Kawaauhau v. Geiger, 523 U.S. 57 (1998), was a United States Supreme Court case in which the Court ruled that debt arising from a medical malpractice judgment, attributable to negligent or reckless conduct is dischargeable under the Bankruptcy Code.

== Background ==
Margaret Kawaauhau sought treatment from Dr. Paul Geiger for an injured foot, and he hospitalized her for fear of infection. Even though he knew intravenous penicillin would be more effective in warding off infection, he gave he oral penicillin instead, realizing she was trying to cut down on her medical costs. Afterwards, Dr. Geiger left Kawaauhau in the care of other physicians at the hospital he worked at while he went off on a business trip. The physicians decided she should be transferred to a specialist for infections. However, before that could be arranged, Dr. Geiger returned, and not only did he cancel such a transfer, he ended the antibiotics treatments, believing the infection had passed.

Over time, Kawaauhau's condition worsened and her leg had to be amputated below the knee. She and her husband sued Dr. Geiger for malpractice in federal district court, won, and were awarded $355,000 by the jury. Geiger had no malpractice insurance, and in an attempt to avoid paying the settlement, he moved to Missouri. His wages were then garnished by the Kawaauhaus, and Geiger subsequently filed for bankruptcy.

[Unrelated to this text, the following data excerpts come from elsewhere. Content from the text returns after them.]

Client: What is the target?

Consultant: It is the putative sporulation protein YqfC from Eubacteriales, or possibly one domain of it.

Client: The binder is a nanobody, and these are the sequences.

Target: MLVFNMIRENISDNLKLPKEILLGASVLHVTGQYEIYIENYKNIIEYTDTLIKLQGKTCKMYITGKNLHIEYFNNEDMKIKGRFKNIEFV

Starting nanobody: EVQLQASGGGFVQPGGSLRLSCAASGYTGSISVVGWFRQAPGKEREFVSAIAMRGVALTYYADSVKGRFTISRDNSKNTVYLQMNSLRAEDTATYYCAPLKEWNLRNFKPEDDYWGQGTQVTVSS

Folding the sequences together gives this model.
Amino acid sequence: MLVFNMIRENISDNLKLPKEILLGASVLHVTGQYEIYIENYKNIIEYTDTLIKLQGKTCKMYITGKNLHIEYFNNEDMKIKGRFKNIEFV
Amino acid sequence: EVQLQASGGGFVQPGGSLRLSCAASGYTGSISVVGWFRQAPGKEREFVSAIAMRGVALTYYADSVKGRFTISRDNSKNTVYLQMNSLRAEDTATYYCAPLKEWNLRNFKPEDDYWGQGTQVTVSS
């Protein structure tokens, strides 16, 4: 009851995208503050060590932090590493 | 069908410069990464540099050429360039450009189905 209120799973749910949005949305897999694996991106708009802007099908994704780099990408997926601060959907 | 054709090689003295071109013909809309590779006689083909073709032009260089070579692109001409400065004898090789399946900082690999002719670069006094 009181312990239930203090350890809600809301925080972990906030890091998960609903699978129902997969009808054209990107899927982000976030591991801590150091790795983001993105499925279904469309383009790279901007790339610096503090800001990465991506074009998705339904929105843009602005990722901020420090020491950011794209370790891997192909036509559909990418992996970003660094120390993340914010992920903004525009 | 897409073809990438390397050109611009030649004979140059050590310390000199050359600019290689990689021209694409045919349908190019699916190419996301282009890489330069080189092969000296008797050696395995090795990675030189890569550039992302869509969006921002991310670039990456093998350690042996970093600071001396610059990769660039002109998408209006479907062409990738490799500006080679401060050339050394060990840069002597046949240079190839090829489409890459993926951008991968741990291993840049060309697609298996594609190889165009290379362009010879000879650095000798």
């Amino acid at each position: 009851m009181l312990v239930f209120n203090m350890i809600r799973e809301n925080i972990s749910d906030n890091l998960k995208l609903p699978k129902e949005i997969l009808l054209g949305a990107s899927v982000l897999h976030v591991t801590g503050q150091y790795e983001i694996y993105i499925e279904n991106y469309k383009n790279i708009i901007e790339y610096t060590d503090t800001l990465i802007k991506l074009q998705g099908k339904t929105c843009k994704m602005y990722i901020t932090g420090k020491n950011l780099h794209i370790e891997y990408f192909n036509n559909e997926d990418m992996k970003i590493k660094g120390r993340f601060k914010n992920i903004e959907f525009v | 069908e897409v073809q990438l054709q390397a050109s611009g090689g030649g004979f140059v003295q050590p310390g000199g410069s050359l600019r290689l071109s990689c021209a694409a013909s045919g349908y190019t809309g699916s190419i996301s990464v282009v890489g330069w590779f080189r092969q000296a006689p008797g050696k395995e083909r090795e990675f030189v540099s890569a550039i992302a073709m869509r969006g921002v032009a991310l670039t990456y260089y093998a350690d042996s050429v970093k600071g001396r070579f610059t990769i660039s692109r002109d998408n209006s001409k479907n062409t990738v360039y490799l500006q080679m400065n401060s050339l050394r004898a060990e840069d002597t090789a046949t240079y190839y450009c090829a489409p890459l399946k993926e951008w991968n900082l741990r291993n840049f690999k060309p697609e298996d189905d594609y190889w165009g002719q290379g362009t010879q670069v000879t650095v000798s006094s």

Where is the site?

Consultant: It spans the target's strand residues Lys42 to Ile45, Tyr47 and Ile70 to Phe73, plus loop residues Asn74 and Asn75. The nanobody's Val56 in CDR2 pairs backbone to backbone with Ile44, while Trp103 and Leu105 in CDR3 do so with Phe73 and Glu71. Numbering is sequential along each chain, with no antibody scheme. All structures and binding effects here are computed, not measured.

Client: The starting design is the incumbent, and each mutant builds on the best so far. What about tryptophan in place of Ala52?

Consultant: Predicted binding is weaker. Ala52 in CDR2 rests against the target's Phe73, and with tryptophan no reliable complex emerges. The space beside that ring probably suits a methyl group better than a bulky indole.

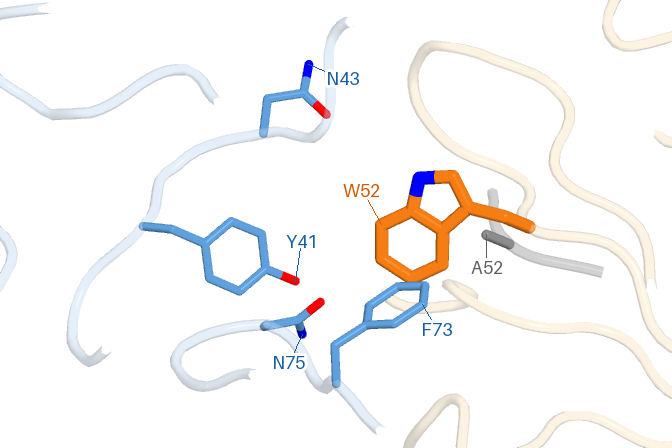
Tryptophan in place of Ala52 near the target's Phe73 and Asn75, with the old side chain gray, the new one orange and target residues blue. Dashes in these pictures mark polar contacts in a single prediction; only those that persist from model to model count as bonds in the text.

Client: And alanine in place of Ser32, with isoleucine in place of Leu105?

The Kawaauhaus asked the bankruptcy court to hold Geiger's settlement debts non-dischargeable, which it did. Dr. Geiger appealed to the Eighth Circuit Court, which overturned the bankruptcy court's decision, saying the Bankruptcy Code's discharge exception of debts caused through "willful and malicious injury by the debtor to another" did not apply in this case because the injury was unintentional. The Kawaauhaus appealed to the Supreme Court.

== Opinion of the Court ==
In a unanimous decision delivered by Justice Ginsburg, the Supreme Court ruled in favor of Dr. Geiger, saying unintentional malpractice torts were dischargeable by bankruptcy (that this instance did not fall under the exception provided for in §523(a)(6)), and thus upheld the decision of the Eighth Circuit Court.